(Source data)
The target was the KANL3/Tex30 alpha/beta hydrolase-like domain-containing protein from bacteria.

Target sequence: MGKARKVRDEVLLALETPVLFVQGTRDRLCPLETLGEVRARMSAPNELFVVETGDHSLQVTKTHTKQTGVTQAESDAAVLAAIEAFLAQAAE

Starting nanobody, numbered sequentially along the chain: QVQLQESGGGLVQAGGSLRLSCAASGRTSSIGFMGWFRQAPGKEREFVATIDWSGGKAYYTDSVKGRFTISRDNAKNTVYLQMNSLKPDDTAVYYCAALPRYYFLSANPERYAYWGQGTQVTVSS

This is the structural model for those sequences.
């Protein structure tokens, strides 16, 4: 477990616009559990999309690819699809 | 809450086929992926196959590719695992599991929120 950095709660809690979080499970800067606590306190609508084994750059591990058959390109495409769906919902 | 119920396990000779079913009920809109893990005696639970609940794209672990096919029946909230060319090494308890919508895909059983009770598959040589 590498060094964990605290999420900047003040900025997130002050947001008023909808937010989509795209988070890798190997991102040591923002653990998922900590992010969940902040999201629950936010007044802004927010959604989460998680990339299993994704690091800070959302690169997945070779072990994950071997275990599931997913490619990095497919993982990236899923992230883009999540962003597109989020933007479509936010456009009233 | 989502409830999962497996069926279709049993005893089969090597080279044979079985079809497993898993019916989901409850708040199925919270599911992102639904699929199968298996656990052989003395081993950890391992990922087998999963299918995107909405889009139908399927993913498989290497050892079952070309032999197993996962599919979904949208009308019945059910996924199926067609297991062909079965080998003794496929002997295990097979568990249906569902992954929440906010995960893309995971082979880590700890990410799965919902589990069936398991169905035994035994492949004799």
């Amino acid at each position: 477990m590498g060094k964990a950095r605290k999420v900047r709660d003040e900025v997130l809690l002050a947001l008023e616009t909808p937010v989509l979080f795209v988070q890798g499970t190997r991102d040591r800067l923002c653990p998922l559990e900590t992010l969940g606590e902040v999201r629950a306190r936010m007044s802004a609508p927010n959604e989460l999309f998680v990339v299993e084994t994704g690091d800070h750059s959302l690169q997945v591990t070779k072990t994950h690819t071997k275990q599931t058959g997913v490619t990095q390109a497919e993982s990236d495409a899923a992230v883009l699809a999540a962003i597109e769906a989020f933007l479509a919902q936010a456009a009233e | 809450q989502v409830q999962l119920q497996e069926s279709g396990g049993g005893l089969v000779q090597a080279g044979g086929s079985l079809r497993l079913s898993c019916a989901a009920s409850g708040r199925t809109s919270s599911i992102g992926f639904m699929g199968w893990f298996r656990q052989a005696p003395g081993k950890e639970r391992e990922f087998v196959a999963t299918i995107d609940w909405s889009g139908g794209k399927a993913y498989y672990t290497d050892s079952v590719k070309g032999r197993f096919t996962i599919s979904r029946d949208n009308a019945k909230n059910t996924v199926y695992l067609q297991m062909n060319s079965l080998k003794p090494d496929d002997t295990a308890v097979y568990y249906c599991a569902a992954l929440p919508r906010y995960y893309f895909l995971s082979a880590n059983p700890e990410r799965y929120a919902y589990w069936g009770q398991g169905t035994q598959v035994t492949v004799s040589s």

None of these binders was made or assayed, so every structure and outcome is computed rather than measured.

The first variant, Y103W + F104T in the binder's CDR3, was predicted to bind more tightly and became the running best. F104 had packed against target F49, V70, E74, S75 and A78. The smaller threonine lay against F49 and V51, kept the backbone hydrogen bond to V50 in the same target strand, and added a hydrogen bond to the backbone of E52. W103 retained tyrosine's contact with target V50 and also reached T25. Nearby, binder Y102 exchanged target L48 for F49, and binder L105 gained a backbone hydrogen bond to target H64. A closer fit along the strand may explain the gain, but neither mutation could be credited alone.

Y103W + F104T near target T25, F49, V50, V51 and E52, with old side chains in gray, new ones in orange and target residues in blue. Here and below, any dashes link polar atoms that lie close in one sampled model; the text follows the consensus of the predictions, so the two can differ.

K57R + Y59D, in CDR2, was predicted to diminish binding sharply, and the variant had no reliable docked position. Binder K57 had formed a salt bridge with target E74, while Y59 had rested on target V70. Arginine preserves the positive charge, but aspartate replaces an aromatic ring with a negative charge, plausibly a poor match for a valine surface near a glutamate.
(End Source data)
Your goal: Would you please return all of the data exactly?

Exercise result:
The target was the KANL3/Tex30 alpha/beta hydrolase-like domain-containing protein from bacteria.

Target sequence: MGKARKVRDEVLLALETPVLFVQGTRDRLCPLETLGEVRARMSAPNELFVVETGDHSLQVTKTHTKQTGVTQAESDAAVLAAIEAFLAQAAE

Starting nanobody, numbered sequentially along the chain: QVQLQESGGGLVQAGGSLRLSCAASGRTSSIGFMGWFRQAPGKEREFVATIDWSGGKAYYTDSVKGRFTISRDNAKNTVYLQMNSLKPDDTAVYYCAALPRYYFLSANPERYAYWGQGTQVTVSS

This is the structural model for those sequences.
């Protein structure tokens, strides 16, 4: 477990616009559990999309690819699809 | 809450086929992926196959590719695992599991929120 950095709660809690979080499970800067606590306190609508084994750059591990058959390109495409769906919902 | 119920396990000779079913009920809109893990005696639970609940794209672990096919029946909230060319090494308890919508895909059983009770598959040589 590498060094964990605290999420900047003040900025997130002050947001008023909808937010989509795209988070890798190997991102040591923002653990998922900590992010969940902040999201629950936010007044802004927010959604989460998680990339299993994704690091800070959302690169997945070779072990994950071997275990599931997913490619990095497919993982990236899923992230883009999540962003597109989020933007479509936010456009009233 | 989502409830999962497996069926279709049993005893089969090597080279044979079985079809497993898993019916989901409850708040199925919270599911992102639904699929199968298996656990052989003395081993950890391992990922087998999963299918995107909405889009139908399927993913498989290497050892079952070309032999197993996962599919979904949208009308019945059910996924199926067609297991062909079965080998003794496929002997295990097979568990249906569902992954929440906010995960893309995971082979880590700890990410799965919902589990069936398991169905035994035994492949004799």
């Amino acid at each position: 477990m590498g060094k964990a950095r605290k999420v900047r709660d003040e900025v997130l809690l002050a947001l008023e616009t909808p937010v989509l979080f795209v988070q890798g499970t190997r991102d040591r800067l923002c653990p998922l559990e900590t992010l969940g606590e902040v999201r629950a306190r936010m007044s802004a609508p927010n959604e989460l999309f998680v990339v299993e084994t994704g690091d800070h750059s959302l690169q997945v591990t070779k072990t994950h690819t071997k275990q599931t058959g997913v490619t990095q390109a497919e993982s990236d495409a899923a992230v883009l699809a999540a962003i597109e769906a989020f933007l479509a919902q936010a456009a009233e | 809450q989502v409830q999962l119920q497996e069926s279709g396990g049993g005893l089969v000779q090597a080279g044979g086929s079985l079809r497993l079913s898993c019916a989901a009920s409850g708040r199925t809109s919270s599911i992102g992926f639904m699929g199968w893990f298996r656990q052989a005696p003395g081993k950890e639970r391992e990922f087998v196959a999963t299918i995107d609940w909405s889009g139908g794209k399927a993913y498989y672990t290497d050892s079952v590719k070309g032999r197993f096919t996962i599919s979904r029946d949208n009308a019945k909230n059910t996924v199926y695992l067609q297991m062909n060319s079965l080998k003794p090494d496929d002997t295990a308890v097979y568990y249906c599991a569902a992954l929440p919508r906010y995960y893309f895909l995971s082979a880590n059983p700890e990410r799965y929120a919902y589990w069936g009770q398991g169905t035994q598959v035994t492949v004799s040589s």

None of these binders was made or assayed, so every structure and outcome is computed rather than measured.

The first variant, Y103W + F104T in the binder's CDR3, was predicted to bind more tightly and became the running best. F104 had packed against target F49, V70, E74, S75 and A78. The smaller threonine lay against F49 and V51, kept the backbone hydrogen bond to V50 in the same target strand, and added a hydrogen bond to the backbone of E52. W103 retained tyrosine's contact with target V50 and also reached T25. Nearby, binder Y102 exchanged target L48 for F49, and binder L105 gained a backbone hydrogen bond to target H64. A closer fit along the strand may explain the gain, but neither mutation could be credited alone.

Y103W + F104T near target T25, F49, V50, V51 and E52, with old side chains in gray, new ones in orange and target residues in blue. Here and below, any dashes link polar atoms that lie close in one sampled model; the text follows the consensus of the predictions, so the two can differ.

K57R + Y59D, in CDR2, was predicted to diminish binding sharply, and the variant had no reliable docked position. Binder K57 had formed a salt bridge with target E74, while Y59 had rested on target V70. Arginine preserves the positive charge, but aspartate replaces an aromatic ring with a negative charge, plausibly a poor match for a valine surface near a glutamate.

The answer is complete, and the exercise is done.